NATIONAL NEWS - The public explanation for the sudden “retirement” of Tiger Brands CEO Lawrence Mac Dougall on 31 January – announced two days earlier – just does not water. The board claims that “having reached the company’s mandatory retirement age of 63”, he had “decided” to retire.
But, as the excellent Rob Rose writes, Tiger chairman Khotso Mokhele’s platitudes cannot be taken seriously. Speaking to the Financial Mail, Mokhele asserts that “MacDougall was ‘fluid about when he wanted to leave’”.
“The retirement policy of the company is triggered the year you turn 63, so this has been in the making from the time he joined. Lawrence knew he was never going to be the long-term CEO,” he told the FM. This is downright disingenuous.
Upon appointment in 2016, then-chairman André Parker said the “board is confident that under the leadership of Lawrence Mac Dougall, the new management team will effect the requisite turnaround that will position the group to successfully compete in its markets”.
He noted that the executive search was a “rigorous five-month process” and highlighted Mac Dougall’s “over 25 years’ FMCG experience across Africa, the Middle East, Eastern Europe and Russia.”
“Lawrence brings sound commercial and strategic acumen, a proven ability to lead extensive growth and turnaround strategies and the leadership skills to develop strong integrated teams that deliver sustainable performance”.
In November 2019 – just months ago – Mac Dougall himself wrote in the group’s annual report “I believe that the strength of our heritage brands, the diversity of our product portfolio across a range of income groups, our long-standing distribution networks and customer relationships, and our strong balance sheet, will enable us to absorb potential future headwinds. I am also confident that we have the right strategy in place to respond to these difficult and dynamic market conditions and ensure our long-term growth”.

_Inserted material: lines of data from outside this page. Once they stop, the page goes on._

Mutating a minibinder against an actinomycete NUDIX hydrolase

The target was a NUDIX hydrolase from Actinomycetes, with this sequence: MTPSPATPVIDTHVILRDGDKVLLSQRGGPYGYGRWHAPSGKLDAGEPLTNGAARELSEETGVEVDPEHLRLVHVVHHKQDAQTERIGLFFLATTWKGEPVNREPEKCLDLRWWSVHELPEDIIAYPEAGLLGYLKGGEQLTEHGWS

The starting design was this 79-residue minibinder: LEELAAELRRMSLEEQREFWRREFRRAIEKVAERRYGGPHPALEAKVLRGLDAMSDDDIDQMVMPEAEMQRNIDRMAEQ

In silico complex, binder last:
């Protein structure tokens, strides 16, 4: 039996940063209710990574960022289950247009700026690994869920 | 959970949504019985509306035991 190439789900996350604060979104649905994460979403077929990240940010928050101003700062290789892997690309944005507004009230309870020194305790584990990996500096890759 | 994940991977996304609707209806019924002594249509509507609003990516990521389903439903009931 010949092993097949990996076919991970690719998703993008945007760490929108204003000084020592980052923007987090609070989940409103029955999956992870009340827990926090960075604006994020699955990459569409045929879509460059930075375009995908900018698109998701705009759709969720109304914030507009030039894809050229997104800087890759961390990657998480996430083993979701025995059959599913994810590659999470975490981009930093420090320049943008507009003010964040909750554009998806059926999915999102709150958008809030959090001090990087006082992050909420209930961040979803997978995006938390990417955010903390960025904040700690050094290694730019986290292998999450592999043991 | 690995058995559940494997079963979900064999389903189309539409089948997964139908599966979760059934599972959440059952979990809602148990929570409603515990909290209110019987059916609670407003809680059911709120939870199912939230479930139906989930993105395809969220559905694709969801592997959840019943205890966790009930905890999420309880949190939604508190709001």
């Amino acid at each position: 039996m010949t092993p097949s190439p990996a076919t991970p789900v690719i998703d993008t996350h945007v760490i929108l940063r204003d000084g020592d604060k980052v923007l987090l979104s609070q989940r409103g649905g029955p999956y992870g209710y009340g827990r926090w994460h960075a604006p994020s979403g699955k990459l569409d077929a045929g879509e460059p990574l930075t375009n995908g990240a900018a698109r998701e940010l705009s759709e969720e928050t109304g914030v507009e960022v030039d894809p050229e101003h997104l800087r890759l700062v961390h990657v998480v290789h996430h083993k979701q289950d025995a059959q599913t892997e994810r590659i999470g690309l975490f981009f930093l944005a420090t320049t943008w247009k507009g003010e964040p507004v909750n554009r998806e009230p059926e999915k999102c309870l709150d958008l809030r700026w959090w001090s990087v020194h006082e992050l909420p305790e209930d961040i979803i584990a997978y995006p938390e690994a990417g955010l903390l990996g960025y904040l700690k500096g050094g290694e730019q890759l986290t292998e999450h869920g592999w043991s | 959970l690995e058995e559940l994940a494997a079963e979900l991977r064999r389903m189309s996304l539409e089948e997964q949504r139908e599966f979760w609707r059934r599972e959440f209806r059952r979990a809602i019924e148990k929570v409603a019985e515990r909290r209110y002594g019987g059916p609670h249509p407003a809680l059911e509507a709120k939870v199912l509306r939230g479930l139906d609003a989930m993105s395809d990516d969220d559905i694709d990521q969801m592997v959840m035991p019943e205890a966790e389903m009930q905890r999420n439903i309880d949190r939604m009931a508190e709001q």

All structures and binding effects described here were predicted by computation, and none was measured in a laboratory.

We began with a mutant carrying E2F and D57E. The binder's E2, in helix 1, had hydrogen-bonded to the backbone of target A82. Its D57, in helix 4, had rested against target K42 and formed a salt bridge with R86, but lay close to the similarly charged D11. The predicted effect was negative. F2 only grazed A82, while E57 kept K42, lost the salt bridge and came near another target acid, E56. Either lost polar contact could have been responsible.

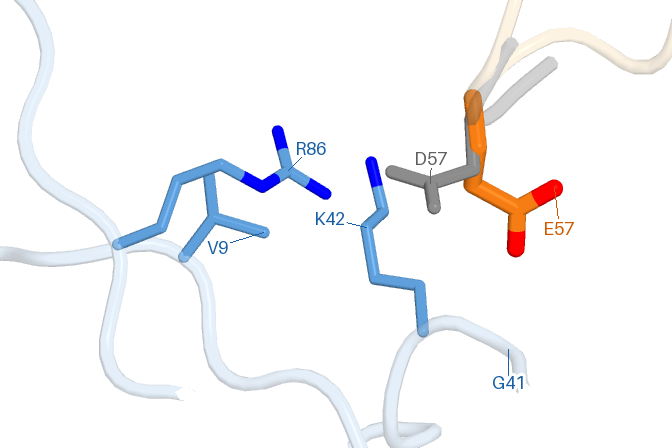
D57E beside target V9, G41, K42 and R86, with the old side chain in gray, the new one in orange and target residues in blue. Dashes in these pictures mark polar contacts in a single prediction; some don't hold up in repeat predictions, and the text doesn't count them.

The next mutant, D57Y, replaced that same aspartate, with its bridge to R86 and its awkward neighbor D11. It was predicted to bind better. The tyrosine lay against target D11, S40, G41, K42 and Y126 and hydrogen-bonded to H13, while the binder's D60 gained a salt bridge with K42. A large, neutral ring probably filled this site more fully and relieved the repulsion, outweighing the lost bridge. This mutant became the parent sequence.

At the group’s results presentation in November, he gave no indication that he was about to retire. Instead, he reportedly answered criticism from one shareholder thus: “Whether I’m the right person or not is something the board needs to deliberate. Please feel free to give them a call.”
And, at no point in the past four years has Tiger indicated that Mac Dougall’s appointment would only be until he reached retirement age. If this was the plan “all along” as intimated by Mokhele, surely it would’ve been disclosed?
Mac Dougall has been credited with “steering” Tiger through the damaging listeriosis crisis in 2018. Quite whether this should’ve been allowed to happen at all while he led the company is another question altogether. Executives have fallen on their swords for far less (even at Tiger!).
He will also be credited – as he should be – for clearing up former CEO Peter Matlare’s failed African expansion strategy. Almost everything has been sold or closed and the costly distractions are no more.
But the numbers across Mac Dougall’s four years at Tiger Brands are hardly good.
A three-year comparison (end-FY 2016 to end-FY 2019) is useful as Mac Dougall would’ve been able to do precious little to influence matters between his first day on the job (10 May) and the end of its financial year, 30 September 2016.
Revenue is down 5% (aside from the Africa asset sales, volumes in its home market are depressed). And while operating profit (excluding the shuttered/sold African operations) is up 17% over three years, headline earnings per share have nearly halved to just R13.22. Dividends are under pressure too.
Mac Dougall’s tenure, then, was something of a classic “restructuring” exercise: sell or shut under-performing divisions, implement a (bland) new strategy (Tiger’s is premised on four pillars: “Drive growth, Be efficient, Great people, Sustainable future”) and reduce staff numbers (down 1700, or 15%).
Instantly, certain operating metrics will start looking better. Revenue per employee is up 10%. But margin pressures persist and operating profit per employee is down 36% over the same period.